- Born: 31 August 1945 (age 81) Copenhagen, Denmark
- Education: University of Copenhagen
- Scientific career
- Fields: Incretins; Diabetes; Exenatide; Gut hormones; Glucagon-like peptides;
- Workplaces: University of Copenhagen

= Jens Juul Holst =

Danish physician and physiologist (born 1945)

Jens Juul Holst (born 31 August 1945) is a Danish physician and physiologist. He is known for discovering and describing the hormone glucagon-like peptide-1 (GLP-1), a hormone in the gut that plays an important role in the onset and development of Type 2 diabetes. In collaboration with researcher and author Arne Astrup, he discovered that GLP-1 acts as a satiety hormone in humans.

In 2020, he was awarded the Warren Alpert Foundation Prize along Daniel J. Drucker and Joel F. Habener. In 2021, he was awarded the Canada Gairdner International Award along Daniel J. Drucker, Joel F. Habener, and Mary-Claire King. He was also awarded the Banting Medal by the American Diabetes Association (ADA).
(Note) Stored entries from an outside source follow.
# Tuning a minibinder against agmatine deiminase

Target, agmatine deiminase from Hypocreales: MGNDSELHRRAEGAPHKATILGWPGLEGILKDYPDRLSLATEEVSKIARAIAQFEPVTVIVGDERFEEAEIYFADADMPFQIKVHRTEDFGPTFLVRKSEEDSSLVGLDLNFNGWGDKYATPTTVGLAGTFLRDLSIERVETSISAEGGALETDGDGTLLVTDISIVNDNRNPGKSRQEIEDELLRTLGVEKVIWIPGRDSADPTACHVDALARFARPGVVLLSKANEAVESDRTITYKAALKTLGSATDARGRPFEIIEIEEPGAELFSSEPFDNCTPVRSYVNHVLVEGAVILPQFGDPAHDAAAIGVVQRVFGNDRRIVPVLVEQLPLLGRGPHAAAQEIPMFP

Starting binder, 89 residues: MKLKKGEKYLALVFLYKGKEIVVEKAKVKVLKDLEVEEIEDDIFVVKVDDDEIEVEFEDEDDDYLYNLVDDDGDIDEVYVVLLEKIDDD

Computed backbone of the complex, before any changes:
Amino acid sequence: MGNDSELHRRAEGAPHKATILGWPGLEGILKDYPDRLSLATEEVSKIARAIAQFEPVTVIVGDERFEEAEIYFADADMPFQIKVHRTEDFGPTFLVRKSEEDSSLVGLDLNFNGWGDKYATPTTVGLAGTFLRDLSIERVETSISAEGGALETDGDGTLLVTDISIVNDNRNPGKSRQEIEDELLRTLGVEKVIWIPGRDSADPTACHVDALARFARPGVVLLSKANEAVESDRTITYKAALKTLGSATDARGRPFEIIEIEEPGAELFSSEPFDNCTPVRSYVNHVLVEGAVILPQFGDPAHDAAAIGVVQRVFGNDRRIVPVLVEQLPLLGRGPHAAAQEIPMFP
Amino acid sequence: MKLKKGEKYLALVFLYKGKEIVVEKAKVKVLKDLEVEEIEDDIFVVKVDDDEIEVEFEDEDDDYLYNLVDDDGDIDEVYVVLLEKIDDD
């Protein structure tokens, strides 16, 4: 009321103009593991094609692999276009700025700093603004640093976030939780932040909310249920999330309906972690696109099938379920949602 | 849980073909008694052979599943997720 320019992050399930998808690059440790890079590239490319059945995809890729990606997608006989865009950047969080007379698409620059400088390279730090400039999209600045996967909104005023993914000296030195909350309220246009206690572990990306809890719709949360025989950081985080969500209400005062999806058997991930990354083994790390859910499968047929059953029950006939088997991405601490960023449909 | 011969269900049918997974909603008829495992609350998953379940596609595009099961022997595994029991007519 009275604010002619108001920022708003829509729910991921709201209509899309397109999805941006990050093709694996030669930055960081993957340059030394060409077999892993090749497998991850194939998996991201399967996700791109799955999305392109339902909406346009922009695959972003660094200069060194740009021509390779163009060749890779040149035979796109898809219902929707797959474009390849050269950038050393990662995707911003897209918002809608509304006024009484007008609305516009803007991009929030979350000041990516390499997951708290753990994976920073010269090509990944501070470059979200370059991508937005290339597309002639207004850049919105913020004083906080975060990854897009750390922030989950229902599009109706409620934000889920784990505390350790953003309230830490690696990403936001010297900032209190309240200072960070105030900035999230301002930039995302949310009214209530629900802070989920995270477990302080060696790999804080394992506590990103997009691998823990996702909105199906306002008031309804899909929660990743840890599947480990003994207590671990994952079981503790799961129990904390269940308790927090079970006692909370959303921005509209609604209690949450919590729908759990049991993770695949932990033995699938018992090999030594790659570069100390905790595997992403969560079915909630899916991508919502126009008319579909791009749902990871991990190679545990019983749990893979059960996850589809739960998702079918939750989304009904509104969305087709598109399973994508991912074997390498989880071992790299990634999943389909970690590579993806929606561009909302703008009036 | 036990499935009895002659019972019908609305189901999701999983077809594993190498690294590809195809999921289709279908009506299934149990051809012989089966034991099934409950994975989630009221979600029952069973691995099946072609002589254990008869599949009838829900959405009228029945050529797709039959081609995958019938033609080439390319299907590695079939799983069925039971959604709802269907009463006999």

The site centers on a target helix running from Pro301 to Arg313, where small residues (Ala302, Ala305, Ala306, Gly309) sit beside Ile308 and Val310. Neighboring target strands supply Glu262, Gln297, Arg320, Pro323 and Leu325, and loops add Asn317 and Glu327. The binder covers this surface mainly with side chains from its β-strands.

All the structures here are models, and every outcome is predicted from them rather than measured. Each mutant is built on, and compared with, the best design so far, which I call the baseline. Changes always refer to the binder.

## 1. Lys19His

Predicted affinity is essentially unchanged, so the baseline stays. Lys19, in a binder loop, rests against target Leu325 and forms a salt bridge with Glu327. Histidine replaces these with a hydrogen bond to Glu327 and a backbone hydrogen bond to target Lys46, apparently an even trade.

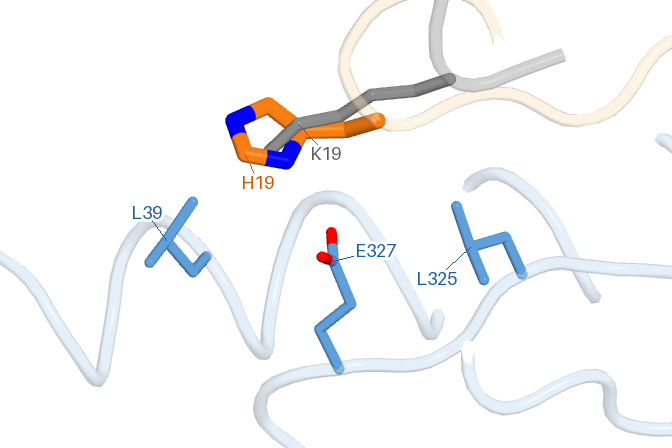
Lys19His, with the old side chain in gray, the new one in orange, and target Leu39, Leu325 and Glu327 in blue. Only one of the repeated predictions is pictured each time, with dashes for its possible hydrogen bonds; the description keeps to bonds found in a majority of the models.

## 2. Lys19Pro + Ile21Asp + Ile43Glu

In 2024, he was awarded the Princess of Asturias Awards for Technical and Scientific Research along Daniel J. Drucker, Jeffrey M. Friedman, Joel F. Habener, and Svetlana Mojsov.

In 2024, he received the Tang Prize in the category of "Biopharmaceutical Science", and the BBVA Foundation Frontiers of Knowledge Award in the category "Biology and Biomedicine". In 2025, he received the Breakthrough Prize in Life Sciences alongside Daniel Drucker, Joel Habener, Svetlana Mojsov, and Lotte Bjerre Knudsen).